Rupert Goodwins' Diary

Tuesday 18/09/01Among the sounds of financial markets in rapid descent and B2 bomber engines spooling up, a more familiar noise can be heard: that of wool being pulled over eyes. The US government is bent on tracking down and disposing of those responsible for the terrorist attacks of last week - and who would have it any other way?

Tuesday 18/09/01

Among the sounds of financial markets in rapid descent and B2 bomber engines spooling up, a more familiar noise can be heard: that of wool being pulled over eyes. The US government is bent on tracking down and disposing of those responsible for the terrorist attacks of last week - and who would have it any other way? But this means that there should be a ban on encryption the bad guys can't crack, or so they say. And a poll of the American public shows that more than 70 percent agree: if the evil people can't send coded messages, then it stands to reason that they can't plan terror in secret.

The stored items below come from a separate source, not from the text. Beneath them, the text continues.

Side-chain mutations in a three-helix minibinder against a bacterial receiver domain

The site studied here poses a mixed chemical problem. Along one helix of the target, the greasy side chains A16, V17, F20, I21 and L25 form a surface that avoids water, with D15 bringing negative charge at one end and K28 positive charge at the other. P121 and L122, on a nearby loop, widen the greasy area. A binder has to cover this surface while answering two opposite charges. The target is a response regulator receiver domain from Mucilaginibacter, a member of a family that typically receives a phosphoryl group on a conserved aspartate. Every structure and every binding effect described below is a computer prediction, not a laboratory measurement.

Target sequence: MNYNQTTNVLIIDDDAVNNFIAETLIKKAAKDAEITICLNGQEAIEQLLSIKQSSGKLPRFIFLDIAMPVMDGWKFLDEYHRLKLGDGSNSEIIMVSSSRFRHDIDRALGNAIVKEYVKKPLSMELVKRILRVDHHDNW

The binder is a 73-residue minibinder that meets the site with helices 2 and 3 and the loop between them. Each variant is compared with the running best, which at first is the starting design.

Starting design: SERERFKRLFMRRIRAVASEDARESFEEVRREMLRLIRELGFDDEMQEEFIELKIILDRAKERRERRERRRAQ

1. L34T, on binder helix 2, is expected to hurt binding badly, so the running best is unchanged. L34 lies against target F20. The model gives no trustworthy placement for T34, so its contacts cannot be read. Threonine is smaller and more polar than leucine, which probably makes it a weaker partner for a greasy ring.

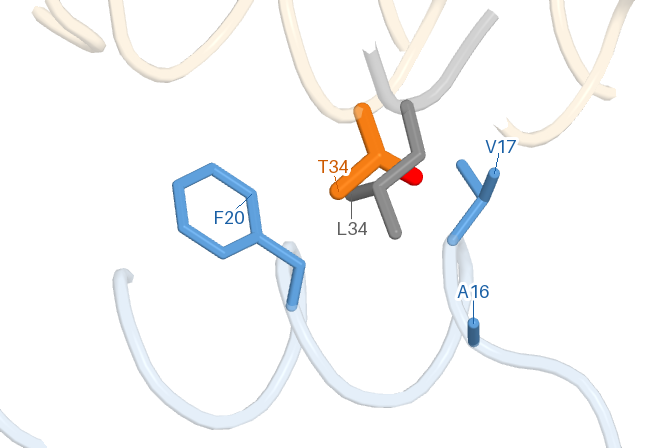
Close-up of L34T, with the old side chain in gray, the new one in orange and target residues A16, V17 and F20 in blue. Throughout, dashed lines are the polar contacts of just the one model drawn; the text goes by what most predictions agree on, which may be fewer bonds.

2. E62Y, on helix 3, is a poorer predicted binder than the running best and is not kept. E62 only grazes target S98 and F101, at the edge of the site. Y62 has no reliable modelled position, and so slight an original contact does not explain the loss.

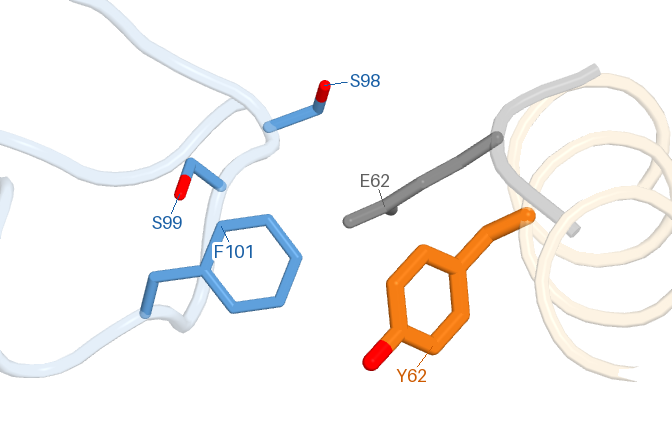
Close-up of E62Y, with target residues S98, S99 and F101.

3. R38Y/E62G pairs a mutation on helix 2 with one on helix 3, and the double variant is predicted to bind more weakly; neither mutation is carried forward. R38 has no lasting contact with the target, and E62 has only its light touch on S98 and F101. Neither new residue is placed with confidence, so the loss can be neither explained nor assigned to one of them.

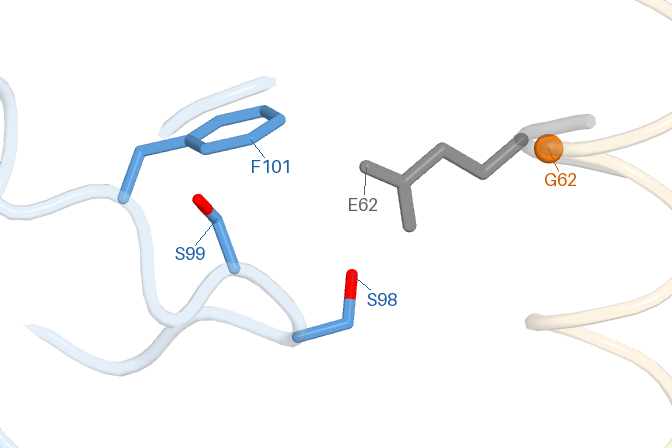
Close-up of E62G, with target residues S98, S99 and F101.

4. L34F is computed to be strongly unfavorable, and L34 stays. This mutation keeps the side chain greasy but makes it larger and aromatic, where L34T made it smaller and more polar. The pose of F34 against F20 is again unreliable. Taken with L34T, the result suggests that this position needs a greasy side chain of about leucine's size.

But two things should give us pause. First, nobody's saying that the terrorists used encryption to swap so much as a timetable - if anything, they sent fake encrypted messages to distract the CIA while sorting out their real business through bits of paper. Second, the intelligence services hate the idea of us being able to talk behind their backs: they always have done, and have never worried about using propaganda to try and stop us in the past. In the past, the government has agreed that arguments against uncrackable encryption did more harm than good. And, despite what we saw on CNN last week, nothing's happened to make that change.

Let's hope - here, as in everything to do with the tragedy - that sanity takes precedence over panic.